- 6 years ago
- Wedding: October 2013
I am new to the board, signed up today so I could try to get some opinions and also I guess to vent a little bit.
I am 25, my boyfriend 27… we will have been dating 3 years in October, known each other 3 years this month… lived together for nearly a year and a half. I was married at 18 and divorced at 19. A decision that I regret, but cannot change and probably wouldn’t change because I learned so much from it and it made me who I am today.
I have a few reasons for really wanting to get married sooner rather than later, one being that he is in the military and if he gets orders I wont be able to go. The other being that I have endometriosis and a family history of problems getting pregnant so I don’t want to wait too long to get pregnant. I have no insurance (and he obviously does) so I don’t want to get pregnant before we get married. But more than anything, I’d at least like a ring to prove that he is serious about it and with that I wouldn’t mind waiting another year-year and a half to get married if he wanted to. Although that is not preferable for me.
I want a wedding, but I’ve already told him that if he wants to go the courthouse I am willing to do that.
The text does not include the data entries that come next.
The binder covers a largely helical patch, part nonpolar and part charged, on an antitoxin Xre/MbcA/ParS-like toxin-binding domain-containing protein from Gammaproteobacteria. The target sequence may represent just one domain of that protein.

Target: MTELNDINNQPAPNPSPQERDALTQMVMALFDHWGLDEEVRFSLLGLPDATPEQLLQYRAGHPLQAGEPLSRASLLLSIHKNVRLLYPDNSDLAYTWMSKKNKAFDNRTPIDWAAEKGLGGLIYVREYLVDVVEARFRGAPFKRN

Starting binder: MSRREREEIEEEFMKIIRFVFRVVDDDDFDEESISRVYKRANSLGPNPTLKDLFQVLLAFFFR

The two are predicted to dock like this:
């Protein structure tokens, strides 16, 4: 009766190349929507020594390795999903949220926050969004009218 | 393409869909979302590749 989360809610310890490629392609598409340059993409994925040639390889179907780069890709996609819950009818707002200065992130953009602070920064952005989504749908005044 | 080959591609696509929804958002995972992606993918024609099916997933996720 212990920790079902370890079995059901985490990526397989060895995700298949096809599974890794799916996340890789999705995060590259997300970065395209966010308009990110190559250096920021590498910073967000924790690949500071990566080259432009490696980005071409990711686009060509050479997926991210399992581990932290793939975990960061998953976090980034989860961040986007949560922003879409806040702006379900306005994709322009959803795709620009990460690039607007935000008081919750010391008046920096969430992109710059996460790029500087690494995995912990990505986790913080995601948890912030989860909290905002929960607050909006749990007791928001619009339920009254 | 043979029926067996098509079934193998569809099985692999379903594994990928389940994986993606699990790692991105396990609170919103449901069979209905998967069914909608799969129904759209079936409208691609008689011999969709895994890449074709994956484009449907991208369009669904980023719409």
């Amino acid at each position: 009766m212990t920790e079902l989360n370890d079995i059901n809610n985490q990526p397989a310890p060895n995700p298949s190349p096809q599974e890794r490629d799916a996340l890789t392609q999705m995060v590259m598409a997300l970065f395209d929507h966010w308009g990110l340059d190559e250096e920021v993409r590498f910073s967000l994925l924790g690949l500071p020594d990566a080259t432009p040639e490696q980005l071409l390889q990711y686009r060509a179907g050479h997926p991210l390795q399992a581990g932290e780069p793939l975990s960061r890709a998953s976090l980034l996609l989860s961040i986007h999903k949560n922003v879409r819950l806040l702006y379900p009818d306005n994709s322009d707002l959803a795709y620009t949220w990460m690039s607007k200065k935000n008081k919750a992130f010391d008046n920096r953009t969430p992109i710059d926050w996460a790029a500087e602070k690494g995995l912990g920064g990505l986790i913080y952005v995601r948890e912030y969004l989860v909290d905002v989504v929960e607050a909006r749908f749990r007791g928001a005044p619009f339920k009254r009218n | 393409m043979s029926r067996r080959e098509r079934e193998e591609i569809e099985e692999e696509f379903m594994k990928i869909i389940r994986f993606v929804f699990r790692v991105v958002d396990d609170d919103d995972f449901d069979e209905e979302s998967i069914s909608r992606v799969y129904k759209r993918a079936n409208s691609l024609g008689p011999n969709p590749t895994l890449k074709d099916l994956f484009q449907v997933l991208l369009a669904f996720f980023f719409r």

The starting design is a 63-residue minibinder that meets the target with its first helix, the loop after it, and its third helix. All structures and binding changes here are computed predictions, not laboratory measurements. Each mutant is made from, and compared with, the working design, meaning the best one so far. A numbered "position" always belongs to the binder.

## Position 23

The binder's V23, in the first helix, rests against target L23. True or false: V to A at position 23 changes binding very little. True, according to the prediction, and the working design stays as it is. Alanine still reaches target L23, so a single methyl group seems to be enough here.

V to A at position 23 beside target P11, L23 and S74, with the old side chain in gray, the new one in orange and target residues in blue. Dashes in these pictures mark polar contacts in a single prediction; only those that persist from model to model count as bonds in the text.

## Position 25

And we can maybe/maybe not have a wedding later.
Now on to him. His parents got divorced after 25 years. Most of his friends and family have gotten divorced. He is an Air Traffic Controller and they have a ridiculously high divorce rate because of the stress and unusual work schedules that they have. This being said, he claims that he wants to get married, but he is SCARED. Scared I will leave him. But I can’t and won’t wait forever and I told him that.
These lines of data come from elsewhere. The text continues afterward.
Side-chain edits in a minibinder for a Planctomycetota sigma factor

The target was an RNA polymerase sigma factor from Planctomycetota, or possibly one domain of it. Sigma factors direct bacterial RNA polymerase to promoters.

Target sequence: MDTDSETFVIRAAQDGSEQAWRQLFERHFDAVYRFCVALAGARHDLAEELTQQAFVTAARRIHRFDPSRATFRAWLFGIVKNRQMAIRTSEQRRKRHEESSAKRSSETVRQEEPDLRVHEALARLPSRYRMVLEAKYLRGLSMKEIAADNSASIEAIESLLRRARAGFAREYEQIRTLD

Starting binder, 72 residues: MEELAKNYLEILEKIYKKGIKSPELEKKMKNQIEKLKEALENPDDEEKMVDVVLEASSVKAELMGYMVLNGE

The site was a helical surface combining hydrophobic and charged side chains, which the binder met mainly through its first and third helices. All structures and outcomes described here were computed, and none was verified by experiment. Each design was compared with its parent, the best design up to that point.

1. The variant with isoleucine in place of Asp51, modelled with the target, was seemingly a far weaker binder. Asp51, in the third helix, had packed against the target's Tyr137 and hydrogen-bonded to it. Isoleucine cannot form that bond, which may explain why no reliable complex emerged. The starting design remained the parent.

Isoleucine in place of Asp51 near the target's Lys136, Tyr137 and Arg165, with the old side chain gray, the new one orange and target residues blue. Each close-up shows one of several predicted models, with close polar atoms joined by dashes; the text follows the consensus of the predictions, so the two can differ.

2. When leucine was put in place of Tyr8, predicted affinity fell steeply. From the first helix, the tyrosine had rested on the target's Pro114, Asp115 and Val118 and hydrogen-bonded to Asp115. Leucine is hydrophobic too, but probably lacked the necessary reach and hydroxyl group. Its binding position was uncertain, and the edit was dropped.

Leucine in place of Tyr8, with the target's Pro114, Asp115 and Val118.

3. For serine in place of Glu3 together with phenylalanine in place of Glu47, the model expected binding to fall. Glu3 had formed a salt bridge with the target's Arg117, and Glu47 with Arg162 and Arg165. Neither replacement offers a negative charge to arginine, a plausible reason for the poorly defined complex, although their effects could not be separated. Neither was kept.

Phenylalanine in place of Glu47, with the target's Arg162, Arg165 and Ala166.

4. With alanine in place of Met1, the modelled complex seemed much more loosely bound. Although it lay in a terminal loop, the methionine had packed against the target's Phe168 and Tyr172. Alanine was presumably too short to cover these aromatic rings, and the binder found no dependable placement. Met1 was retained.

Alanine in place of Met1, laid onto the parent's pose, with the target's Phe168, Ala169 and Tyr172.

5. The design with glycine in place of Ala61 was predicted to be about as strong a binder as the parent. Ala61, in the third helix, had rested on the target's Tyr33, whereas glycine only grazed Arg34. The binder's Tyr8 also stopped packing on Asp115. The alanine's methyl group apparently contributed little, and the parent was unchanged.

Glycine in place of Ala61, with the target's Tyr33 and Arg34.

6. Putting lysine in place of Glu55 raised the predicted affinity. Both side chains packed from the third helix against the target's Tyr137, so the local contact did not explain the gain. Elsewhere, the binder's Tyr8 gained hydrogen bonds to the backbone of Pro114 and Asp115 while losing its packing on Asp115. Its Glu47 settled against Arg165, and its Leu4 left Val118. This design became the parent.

We got into a fight about it last night and he basically told me that he does not see the point in getting married. We already live together and act pretty much like a married couple. For me, there are religious and family issues as well to add to my reasons for wanting to get married.
His family and friends seem to be firm believers in long engagements and think nothing of living together and having kids for long periods of time without getting married. So he thinks that that is normal.
“Why buy the milk when you can milk the cow for free?” That’s what I’m hearing. He is comfortable where he is. He’s already getting what he wants, so why leap out of that comfort zone and get married?
As of today I plan to move into our spare bedroom to prove my point because he is one of those that thinks after we sleep on it we can just act like it never happened and move on. Not this time.
Oh, and one more thing. When arguing about it last night he kept making excuses. Like first it was “I’m saving for a ring.” Then he said he was planning on buying the ring this month because there is a sale, and just holding on to it for a little while. Then he said that if I were to get pregnant or he got orders/deployed he would marry me and I told him I’d say NO because he should want to marry me without having that kind of pressure causing it.
I just don’t know what to do anymore. Help please.